(Stored items from a collection)

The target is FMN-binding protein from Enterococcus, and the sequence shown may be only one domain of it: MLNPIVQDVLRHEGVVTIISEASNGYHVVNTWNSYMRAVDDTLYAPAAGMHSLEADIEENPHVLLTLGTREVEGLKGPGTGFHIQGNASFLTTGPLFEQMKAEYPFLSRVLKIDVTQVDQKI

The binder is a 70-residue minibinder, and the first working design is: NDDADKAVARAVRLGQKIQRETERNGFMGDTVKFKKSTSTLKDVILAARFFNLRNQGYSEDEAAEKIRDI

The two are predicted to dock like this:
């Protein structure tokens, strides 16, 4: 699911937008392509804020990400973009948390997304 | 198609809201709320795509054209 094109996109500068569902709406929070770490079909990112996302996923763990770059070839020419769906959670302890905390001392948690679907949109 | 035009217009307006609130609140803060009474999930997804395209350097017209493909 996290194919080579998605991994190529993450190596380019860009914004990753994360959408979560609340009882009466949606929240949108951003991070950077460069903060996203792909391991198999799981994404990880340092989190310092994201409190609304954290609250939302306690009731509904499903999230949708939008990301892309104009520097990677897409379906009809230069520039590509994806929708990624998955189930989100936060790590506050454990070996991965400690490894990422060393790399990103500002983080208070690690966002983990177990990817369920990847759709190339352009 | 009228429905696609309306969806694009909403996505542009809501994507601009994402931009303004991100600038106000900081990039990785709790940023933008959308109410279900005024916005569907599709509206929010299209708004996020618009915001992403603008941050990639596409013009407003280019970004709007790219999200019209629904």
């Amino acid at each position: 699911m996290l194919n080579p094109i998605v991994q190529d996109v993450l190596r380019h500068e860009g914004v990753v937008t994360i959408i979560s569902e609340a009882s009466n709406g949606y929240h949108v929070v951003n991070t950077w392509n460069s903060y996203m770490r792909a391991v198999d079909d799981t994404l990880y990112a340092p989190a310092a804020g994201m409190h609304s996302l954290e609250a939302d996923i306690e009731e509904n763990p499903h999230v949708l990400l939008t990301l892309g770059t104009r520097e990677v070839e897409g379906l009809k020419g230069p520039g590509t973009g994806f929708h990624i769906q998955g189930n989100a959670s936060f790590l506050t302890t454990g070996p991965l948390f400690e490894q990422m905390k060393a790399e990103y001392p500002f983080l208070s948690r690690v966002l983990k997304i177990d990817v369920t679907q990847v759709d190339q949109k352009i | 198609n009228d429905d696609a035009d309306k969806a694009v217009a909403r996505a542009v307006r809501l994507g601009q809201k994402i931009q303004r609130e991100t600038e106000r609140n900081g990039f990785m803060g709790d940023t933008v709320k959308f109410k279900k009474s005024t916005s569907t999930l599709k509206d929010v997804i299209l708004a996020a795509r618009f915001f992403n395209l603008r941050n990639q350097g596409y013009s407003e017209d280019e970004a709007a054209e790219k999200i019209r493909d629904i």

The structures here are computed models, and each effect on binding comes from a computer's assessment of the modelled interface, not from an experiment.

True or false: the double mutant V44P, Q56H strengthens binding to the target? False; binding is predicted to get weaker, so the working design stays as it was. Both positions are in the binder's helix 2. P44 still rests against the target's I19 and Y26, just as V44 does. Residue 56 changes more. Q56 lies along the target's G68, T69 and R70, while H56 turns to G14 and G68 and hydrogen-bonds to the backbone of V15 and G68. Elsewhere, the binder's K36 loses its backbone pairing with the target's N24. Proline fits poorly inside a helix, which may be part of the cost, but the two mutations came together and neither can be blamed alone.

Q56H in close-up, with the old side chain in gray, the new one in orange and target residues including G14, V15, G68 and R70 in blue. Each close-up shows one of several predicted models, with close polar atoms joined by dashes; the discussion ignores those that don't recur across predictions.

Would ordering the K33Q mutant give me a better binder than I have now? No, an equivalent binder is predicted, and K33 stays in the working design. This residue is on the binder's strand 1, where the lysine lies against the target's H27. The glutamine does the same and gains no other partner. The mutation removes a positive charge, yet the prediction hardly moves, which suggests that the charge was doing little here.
--
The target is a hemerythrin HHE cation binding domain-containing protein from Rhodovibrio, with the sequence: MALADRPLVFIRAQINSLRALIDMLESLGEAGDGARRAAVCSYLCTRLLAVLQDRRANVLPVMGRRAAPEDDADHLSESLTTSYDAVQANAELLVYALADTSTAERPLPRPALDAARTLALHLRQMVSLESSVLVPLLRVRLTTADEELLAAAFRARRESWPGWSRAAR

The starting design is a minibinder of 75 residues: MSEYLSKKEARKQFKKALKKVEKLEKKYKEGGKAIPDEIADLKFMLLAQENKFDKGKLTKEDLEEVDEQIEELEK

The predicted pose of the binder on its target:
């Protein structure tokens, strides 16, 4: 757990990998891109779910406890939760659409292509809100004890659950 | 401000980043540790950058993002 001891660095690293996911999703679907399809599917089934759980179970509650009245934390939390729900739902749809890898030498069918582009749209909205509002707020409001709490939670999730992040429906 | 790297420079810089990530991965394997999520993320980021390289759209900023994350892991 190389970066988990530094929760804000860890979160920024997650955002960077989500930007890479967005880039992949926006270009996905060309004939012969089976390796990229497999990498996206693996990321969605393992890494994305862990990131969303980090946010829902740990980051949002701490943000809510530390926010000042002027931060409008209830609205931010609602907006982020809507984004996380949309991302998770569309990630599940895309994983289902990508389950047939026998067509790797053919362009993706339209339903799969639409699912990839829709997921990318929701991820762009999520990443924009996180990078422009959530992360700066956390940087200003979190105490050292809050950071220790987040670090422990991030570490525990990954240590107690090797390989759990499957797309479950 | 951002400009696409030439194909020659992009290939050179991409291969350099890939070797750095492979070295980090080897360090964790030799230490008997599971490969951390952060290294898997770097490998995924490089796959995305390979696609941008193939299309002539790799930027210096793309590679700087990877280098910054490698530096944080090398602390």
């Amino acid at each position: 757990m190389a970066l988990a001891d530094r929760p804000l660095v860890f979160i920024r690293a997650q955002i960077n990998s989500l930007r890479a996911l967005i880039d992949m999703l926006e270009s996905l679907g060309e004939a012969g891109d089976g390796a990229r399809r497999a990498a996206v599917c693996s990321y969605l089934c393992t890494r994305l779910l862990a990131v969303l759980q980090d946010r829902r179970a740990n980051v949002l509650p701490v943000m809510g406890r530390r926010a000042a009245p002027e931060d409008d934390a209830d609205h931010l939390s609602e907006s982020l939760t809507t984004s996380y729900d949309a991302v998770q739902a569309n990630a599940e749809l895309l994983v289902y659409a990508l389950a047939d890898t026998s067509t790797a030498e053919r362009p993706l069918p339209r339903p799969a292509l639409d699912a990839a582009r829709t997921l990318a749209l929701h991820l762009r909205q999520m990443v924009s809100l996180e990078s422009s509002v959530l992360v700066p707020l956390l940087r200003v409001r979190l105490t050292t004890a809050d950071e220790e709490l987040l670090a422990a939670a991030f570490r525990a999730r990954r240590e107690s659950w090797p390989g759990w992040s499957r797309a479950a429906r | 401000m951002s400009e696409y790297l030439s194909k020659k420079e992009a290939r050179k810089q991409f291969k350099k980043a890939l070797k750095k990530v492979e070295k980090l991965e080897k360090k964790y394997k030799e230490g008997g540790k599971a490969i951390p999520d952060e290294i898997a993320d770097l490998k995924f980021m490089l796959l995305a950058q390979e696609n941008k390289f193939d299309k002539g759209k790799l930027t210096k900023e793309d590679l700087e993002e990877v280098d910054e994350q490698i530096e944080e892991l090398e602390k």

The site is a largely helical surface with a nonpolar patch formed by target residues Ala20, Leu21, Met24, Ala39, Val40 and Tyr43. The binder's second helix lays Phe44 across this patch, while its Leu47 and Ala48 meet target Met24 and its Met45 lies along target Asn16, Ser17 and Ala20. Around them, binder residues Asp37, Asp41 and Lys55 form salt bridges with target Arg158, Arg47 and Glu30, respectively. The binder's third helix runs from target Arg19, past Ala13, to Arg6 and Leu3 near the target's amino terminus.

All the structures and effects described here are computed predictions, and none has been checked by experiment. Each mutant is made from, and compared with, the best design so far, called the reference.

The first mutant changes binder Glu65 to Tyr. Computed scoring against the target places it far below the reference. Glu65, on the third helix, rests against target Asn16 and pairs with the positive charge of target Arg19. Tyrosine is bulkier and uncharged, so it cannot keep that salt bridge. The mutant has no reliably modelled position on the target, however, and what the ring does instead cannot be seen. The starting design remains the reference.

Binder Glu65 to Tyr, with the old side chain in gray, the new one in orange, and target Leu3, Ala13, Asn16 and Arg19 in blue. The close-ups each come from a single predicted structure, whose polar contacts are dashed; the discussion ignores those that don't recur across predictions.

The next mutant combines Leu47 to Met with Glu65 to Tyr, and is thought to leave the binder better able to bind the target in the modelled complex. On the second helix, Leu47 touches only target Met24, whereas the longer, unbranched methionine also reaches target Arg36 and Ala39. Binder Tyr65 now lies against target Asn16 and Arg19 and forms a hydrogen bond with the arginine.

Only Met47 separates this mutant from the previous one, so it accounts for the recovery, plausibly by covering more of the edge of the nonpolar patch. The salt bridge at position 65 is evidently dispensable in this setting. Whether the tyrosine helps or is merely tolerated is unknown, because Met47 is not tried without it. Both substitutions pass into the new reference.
...
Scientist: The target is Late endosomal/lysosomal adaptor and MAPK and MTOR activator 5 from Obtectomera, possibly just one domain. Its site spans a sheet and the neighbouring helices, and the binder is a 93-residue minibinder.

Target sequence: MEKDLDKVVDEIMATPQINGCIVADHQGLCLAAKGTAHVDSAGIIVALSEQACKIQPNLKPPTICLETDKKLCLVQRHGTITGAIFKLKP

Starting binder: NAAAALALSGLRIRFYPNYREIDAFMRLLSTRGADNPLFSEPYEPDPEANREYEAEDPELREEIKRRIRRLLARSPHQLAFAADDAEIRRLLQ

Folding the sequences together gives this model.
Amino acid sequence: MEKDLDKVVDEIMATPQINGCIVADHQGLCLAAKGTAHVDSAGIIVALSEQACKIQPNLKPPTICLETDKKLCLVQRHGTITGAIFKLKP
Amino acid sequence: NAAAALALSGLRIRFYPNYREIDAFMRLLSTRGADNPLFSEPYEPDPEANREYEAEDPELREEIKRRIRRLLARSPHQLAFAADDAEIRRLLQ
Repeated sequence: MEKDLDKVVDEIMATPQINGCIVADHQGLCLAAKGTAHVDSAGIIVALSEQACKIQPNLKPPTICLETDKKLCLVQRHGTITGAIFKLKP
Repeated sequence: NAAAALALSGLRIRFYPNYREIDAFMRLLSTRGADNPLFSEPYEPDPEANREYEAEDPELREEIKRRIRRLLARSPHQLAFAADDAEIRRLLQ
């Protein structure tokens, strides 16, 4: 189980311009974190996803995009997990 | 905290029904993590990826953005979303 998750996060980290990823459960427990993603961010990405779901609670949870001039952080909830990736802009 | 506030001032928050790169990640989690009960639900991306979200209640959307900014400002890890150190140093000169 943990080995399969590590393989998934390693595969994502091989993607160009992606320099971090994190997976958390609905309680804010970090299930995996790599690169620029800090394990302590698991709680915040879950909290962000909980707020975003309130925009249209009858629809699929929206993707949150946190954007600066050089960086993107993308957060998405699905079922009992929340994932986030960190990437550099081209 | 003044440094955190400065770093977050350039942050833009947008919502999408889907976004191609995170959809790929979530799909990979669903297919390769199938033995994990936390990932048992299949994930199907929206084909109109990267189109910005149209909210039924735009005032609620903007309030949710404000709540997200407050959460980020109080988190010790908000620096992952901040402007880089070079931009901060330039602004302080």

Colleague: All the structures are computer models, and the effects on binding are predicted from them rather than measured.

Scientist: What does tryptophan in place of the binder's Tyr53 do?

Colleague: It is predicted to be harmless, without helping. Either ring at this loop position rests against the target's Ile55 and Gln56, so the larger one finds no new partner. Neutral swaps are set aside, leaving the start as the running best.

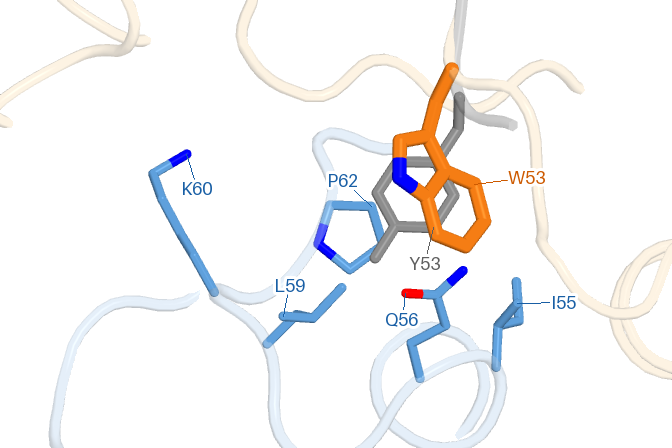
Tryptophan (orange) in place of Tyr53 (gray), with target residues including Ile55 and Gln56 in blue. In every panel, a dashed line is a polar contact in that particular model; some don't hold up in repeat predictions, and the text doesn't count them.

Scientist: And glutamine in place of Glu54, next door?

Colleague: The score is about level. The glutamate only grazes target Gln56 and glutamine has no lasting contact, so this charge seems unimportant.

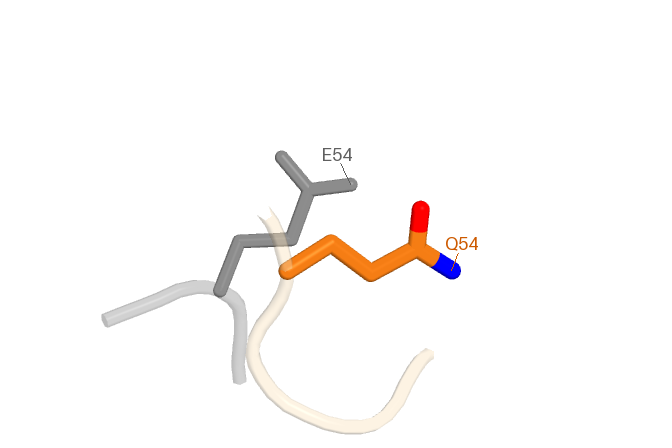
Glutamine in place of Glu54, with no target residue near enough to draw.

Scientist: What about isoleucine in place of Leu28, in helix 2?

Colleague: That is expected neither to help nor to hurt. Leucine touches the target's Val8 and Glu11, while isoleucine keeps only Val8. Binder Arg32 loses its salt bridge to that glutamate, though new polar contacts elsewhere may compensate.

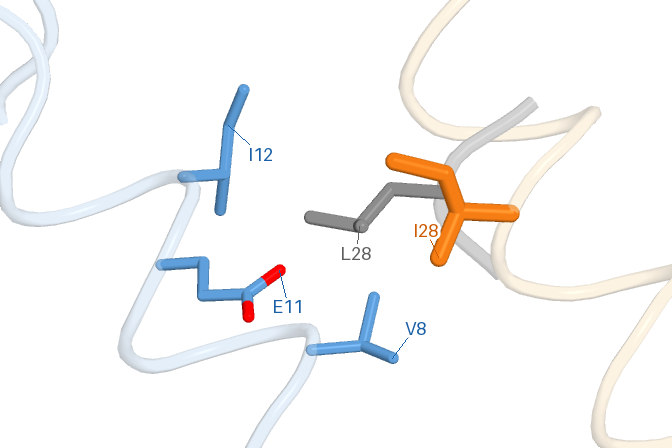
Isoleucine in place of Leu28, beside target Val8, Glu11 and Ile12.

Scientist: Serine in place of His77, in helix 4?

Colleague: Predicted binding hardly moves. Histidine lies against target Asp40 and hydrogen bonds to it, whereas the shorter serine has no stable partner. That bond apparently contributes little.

Task to complete
After locating the line holding "Binder Glu65 to Tyr, with" above, output exactly that line and every line after it through the line holding "Only Met47 separates". Include nothing else.

Written answer
Binder Glu65 to Tyr, with the old side chain in gray, the new one in orange, and target Leu3, Ala13, Asn16 and Arg19 in blue. The close-ups each come from a single predicted structure, whose polar contacts are dashed; the discussion ignores those that don't recur across predictions.

The next mutant combines Leu47 to Met with Glu65 to Tyr, and is thought to leave the binder better able to bind the target in the modelled complex. On the second helix, Leu47 touches only target Met24, whereas the longer, unbranched methionine also reaches target Arg36 and Ala39. Binder Tyr65 now lies against target Asn16 and Arg19 and forms a hydrogen bond with the arginine.

Only Met47 separates this mutant from the previous one, so it accounts for the recovery, plausibly by covering more of the edge of the nonpolar patch. The salt bridge at position 65 is evidently dispensable in this setting. Whether the tyrosine helps or is merely tolerated is unknown, because Met47 is not tried without it. Both substitutions pass into the new reference.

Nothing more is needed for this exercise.